Début 2017, j’ai partagé cette idée avec les plus jeunes ingénieurs chez Sigma – je n’avais pas confiance à 100% dans mon idée – et au final ils ont été très emballés par ce projet. C’est l’origine de ce projet. J’ai ainsi partagé mon idée de base et nos ingénieurs m’ont fait une proposition avec une idée plus aboutie et plus réaliste : c’est ainsi que le Sigma fp est né.
Six mois après le lancement du Sigma fp, quels sont les retours des utilisateurs ?
Kazuto Yamaki : les retours sont très différents selon les pays. Au Japon, l’appareil rencontre un grand succès et c’est le pays dans lequel nous vendons le plus de Sigma fp.
« Nous ne voulons pas imposer une manière d’utiliser le Sigma fp. »
On constate aussi que les gens ont trouvé des manières très différentes d’apprécier cet appareil. Certains vont apprécier son minimalisme et sa compacité et vont l’emporter partout avec eux sans aucun accessoire. D’autres vont l’utiliser avec des optiques Leica M, grâce à l’adaptateur Leica M-L et vont ainsi profiter d’un appareil moderne avec des optiques classiques. D’autres vont l’utiliser pour réaliser des vidéos.
Nous sommes très heureux de voir que nos clients trouvent chacun leur manière d’utiliser cet appareil. Nous ne voulons pas imposer une manière d’utiliser cet appareil. Les gens peuvent faire preuve d’une grande créativité dans leur utilisation du Sigma fp.
En Europe, je pense que l’appareil n’est pas encore assez connu. Ou que trop peu de personnes ont pu avoir le boîtier en main. À l’avenir, nous allons organiser davantage d’événements pour permettre au public d’essayer l’appareil.
Avec le Sigma fp, aviez-vous l’intention de créer un appareil destiné en premier lieu aux vidéastes ? Pensez-vous que le marché de la vidéo soit plus dynamique que celui de la photo ?
Kazuto Yamaki : à titre personnel, je fais très peu de vidéos et la plupart du temps je prends des photos. Nous ciblons en premier lieu les photographes, et ce même si le Sigma fp n’est pas équipé d’un obturateur mécanique.
À l’avenir, la plupart des caméras n’auront pas d’obturateur mécanique car la vitesse de lecture des capteurs devient de plus en plus rapide et certains capteurs disposeront d’une obturation globale. À mon avis, même les appareils les plus haut de gamme se passeront à terme de l’obturateur mécanique.
Nous avons créé le Sigma fp comme une base pour les appareils du futur.
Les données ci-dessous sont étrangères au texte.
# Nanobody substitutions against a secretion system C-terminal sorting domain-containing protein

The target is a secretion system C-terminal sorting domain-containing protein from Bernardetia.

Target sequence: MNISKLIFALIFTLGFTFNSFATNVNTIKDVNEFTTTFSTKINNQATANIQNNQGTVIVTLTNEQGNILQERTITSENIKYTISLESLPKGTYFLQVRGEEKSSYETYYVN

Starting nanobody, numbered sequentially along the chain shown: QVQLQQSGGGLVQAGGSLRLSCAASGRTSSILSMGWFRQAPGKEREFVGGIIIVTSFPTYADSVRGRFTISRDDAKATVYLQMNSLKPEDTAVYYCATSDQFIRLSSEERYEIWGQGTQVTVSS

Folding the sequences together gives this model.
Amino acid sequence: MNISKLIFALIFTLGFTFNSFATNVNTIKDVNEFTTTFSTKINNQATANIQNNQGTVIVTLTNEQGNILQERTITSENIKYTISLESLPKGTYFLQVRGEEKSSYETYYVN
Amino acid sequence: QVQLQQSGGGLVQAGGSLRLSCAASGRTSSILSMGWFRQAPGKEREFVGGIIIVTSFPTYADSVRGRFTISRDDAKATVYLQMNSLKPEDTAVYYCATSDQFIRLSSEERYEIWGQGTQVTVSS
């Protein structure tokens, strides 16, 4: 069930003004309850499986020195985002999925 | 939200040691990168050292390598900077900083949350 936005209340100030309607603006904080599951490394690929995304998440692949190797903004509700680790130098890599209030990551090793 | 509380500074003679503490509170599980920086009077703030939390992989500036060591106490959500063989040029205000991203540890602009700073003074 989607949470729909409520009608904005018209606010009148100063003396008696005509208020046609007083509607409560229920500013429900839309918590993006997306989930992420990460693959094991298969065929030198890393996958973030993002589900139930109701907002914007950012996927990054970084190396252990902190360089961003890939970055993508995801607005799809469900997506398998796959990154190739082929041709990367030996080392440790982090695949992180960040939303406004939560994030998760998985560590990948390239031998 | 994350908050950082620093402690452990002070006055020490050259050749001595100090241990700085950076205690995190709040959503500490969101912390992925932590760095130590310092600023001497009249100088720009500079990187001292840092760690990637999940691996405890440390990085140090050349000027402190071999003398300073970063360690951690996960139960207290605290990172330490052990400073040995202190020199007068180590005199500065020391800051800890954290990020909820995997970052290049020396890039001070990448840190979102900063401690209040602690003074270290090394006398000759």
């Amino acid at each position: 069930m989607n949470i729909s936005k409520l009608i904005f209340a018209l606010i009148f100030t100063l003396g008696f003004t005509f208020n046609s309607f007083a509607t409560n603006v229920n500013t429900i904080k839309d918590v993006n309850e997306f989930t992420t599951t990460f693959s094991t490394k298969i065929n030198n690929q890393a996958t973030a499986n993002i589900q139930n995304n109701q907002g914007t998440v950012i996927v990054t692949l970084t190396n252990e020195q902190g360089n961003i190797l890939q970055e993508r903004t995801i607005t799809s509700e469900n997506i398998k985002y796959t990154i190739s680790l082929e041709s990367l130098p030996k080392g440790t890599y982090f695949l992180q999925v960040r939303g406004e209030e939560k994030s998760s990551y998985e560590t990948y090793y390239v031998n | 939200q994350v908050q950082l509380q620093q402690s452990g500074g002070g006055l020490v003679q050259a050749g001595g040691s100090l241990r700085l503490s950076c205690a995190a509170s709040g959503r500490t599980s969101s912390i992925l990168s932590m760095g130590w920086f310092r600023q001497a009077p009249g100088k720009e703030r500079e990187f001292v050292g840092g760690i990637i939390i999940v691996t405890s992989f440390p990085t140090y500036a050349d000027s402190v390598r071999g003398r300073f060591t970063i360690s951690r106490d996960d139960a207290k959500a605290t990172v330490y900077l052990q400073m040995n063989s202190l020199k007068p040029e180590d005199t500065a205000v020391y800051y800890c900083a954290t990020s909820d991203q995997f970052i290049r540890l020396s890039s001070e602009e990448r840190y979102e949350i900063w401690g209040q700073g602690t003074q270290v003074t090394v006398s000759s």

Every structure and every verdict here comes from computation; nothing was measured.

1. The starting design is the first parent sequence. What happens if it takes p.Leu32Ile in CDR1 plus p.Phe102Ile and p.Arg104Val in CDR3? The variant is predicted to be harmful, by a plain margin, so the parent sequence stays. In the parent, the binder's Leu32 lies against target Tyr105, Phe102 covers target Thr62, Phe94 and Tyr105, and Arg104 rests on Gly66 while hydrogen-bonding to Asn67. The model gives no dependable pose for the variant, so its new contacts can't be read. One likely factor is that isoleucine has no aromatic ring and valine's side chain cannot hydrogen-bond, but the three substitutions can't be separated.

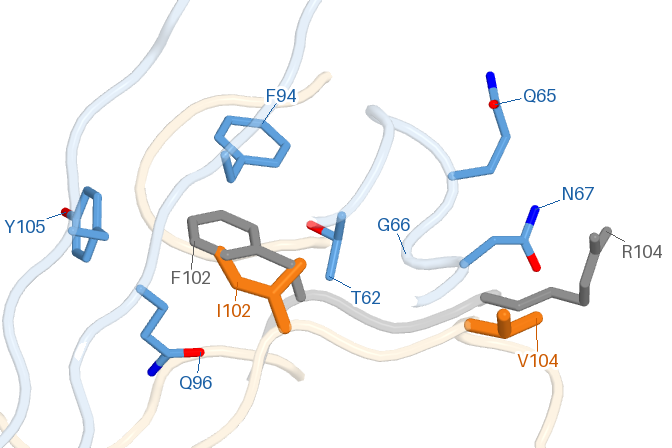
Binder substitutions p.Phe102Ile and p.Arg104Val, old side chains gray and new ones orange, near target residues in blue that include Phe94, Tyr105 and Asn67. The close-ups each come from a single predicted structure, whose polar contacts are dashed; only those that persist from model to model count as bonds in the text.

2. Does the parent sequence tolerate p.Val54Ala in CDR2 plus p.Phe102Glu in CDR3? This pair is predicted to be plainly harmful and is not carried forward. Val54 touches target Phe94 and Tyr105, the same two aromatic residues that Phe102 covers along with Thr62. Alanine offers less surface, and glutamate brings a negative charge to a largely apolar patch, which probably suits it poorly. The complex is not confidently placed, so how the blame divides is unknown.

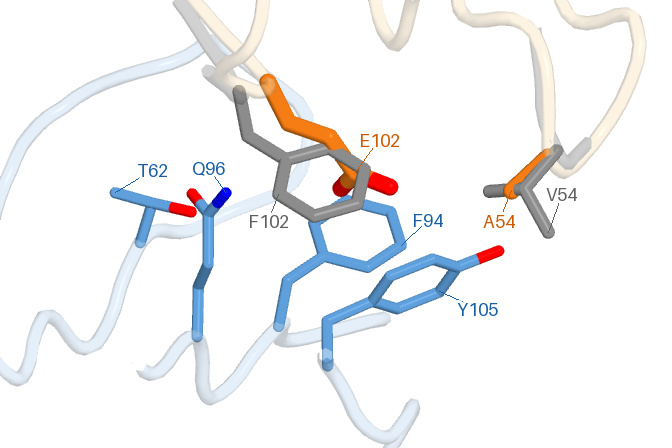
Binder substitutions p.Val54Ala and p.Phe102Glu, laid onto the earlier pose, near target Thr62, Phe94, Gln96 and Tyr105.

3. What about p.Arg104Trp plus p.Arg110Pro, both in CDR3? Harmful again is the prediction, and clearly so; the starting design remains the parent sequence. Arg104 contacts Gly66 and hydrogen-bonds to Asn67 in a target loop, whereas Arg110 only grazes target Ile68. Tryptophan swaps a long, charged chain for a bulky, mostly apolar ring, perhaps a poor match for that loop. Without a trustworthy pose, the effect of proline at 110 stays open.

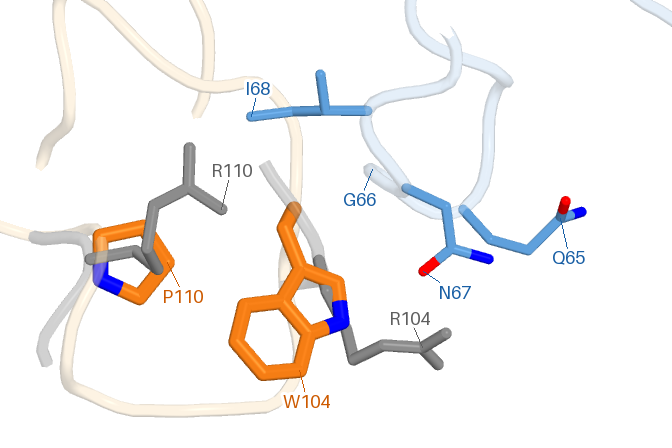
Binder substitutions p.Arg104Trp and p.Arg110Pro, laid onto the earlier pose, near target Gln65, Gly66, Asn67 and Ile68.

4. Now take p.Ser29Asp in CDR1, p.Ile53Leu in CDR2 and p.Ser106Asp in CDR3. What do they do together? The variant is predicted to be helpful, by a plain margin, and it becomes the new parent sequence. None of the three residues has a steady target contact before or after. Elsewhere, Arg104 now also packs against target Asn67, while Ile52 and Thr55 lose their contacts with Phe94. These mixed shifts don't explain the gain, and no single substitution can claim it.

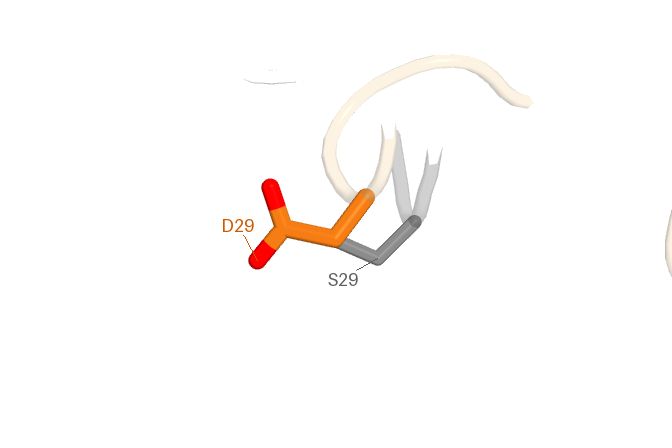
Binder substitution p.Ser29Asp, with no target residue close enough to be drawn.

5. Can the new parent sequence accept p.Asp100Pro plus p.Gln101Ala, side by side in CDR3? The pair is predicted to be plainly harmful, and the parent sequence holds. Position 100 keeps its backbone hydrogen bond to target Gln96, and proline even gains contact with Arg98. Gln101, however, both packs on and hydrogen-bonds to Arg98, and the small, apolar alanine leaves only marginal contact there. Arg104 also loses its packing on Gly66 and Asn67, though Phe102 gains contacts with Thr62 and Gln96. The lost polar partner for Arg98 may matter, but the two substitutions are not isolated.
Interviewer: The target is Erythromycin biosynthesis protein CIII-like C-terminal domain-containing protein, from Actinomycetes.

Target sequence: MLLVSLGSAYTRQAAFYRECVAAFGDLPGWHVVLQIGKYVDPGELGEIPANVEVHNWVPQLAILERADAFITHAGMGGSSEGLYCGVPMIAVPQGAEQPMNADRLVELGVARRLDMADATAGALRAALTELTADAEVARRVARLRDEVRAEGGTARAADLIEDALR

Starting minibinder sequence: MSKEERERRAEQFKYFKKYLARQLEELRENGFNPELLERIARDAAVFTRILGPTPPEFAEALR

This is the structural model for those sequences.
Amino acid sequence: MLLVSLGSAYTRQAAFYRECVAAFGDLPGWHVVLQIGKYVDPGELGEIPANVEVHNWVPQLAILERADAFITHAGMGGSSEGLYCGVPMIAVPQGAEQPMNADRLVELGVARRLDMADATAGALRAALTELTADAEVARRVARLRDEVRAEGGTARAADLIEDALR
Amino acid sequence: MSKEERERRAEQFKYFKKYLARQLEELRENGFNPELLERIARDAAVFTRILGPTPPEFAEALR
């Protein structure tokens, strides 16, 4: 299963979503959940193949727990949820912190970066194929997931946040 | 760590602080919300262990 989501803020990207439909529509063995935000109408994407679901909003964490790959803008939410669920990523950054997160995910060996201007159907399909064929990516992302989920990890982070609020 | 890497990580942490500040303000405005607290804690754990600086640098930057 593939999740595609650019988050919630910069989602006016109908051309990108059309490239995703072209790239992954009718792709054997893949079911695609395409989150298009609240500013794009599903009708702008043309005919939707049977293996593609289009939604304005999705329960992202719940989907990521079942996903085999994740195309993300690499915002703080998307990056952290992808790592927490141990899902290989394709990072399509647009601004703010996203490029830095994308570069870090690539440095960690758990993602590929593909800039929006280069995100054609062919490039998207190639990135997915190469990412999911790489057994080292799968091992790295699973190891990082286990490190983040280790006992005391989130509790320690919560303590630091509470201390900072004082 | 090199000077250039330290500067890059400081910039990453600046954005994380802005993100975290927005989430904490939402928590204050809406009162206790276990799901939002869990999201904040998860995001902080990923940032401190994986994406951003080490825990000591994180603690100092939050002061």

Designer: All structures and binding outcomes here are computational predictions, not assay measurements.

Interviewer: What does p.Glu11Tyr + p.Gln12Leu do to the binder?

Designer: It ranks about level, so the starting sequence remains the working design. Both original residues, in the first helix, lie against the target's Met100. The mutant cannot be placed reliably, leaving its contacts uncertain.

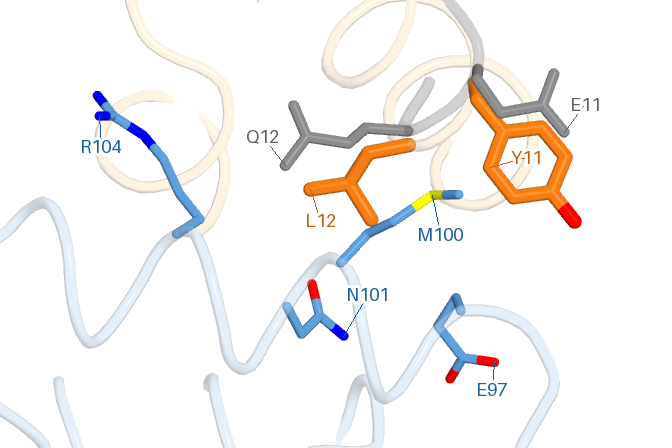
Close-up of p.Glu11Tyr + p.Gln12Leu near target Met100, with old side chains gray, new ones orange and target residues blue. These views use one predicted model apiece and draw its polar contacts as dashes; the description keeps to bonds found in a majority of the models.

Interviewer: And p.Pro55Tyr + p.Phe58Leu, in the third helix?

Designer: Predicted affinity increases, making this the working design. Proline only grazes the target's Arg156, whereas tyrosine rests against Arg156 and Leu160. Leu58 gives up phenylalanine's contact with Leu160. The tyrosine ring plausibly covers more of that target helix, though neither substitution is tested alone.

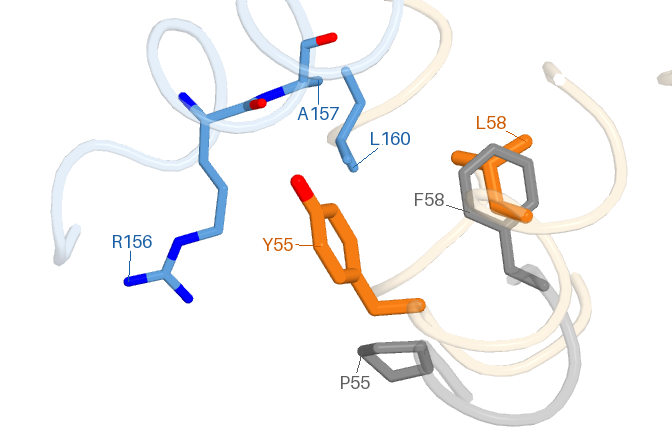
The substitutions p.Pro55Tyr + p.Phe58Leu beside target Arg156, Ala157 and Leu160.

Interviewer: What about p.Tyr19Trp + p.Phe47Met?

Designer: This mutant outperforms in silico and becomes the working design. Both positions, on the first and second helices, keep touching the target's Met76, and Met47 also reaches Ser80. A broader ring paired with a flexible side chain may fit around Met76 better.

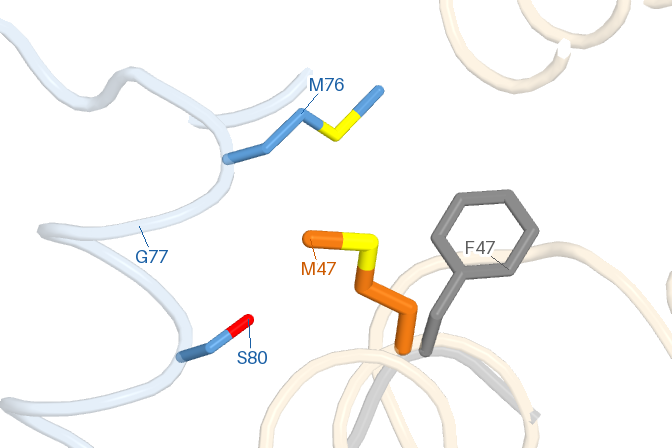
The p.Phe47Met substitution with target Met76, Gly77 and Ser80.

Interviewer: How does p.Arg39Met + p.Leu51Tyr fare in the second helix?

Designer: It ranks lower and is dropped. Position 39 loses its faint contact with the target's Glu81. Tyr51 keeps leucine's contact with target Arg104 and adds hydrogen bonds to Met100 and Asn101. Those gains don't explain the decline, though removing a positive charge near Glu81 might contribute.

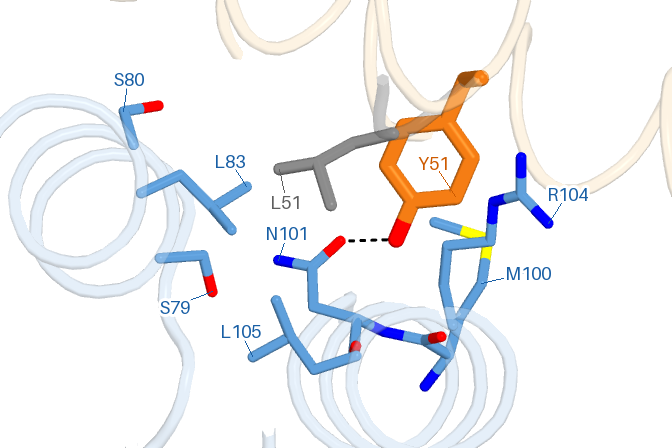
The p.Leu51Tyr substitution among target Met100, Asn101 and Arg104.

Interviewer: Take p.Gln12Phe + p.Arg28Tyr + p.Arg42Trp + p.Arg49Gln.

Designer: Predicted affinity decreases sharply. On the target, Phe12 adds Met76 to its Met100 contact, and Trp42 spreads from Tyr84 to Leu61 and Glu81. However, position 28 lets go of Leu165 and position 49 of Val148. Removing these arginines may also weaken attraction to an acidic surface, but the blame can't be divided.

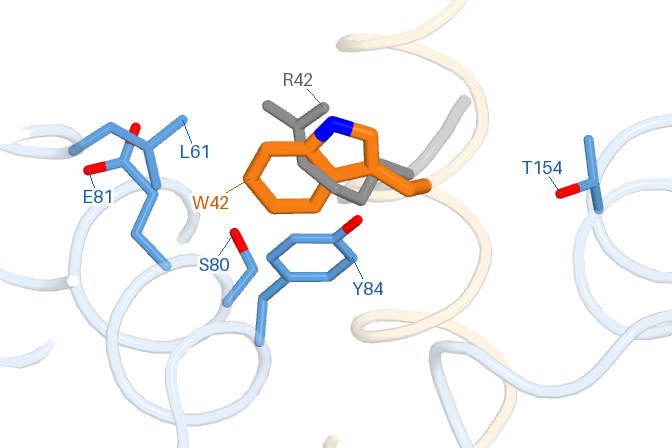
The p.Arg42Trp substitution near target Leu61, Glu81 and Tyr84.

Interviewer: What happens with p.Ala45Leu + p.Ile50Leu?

Et je pense que nous pouvons poursuivre avec ce concept à l’avenir. Bien sûr, les vidéastes font aussi partie de la cible que nous visons avec le fp, mais à l’heure actuelle nous souhaitons que davantage de photographes essayent notre appareil.
Le secteur du cinéma et de la vidéo en général est sans doute plus dynamique que celui de la photo. Ce marché est en pleine expansion et la jeune génération tend à réaliser davantage de vidéos que de photos. Cependant, la taille du marché est beaucoup plus importante pour la photo que pour la vidéo.
Quelles sont les fonctionnalités inédites de cet appareil pour la vidéo ?
Kazuto Yamaki : nous voulons que les utilisateurs puissent trouver par eux-mêmes les fonctions qui leur seront les plus utiles. Aussi, nous ne voulons pas définir les points forts de cet appareil – du point de vue de son fabricant.
Je pense que la compacité de cet appareil est l’une de ses caractéristiques les plus importantes – ainsi que la possibilité de capturer des images de très haute qualité. Ce sont là les deux points forts du Sigma fp.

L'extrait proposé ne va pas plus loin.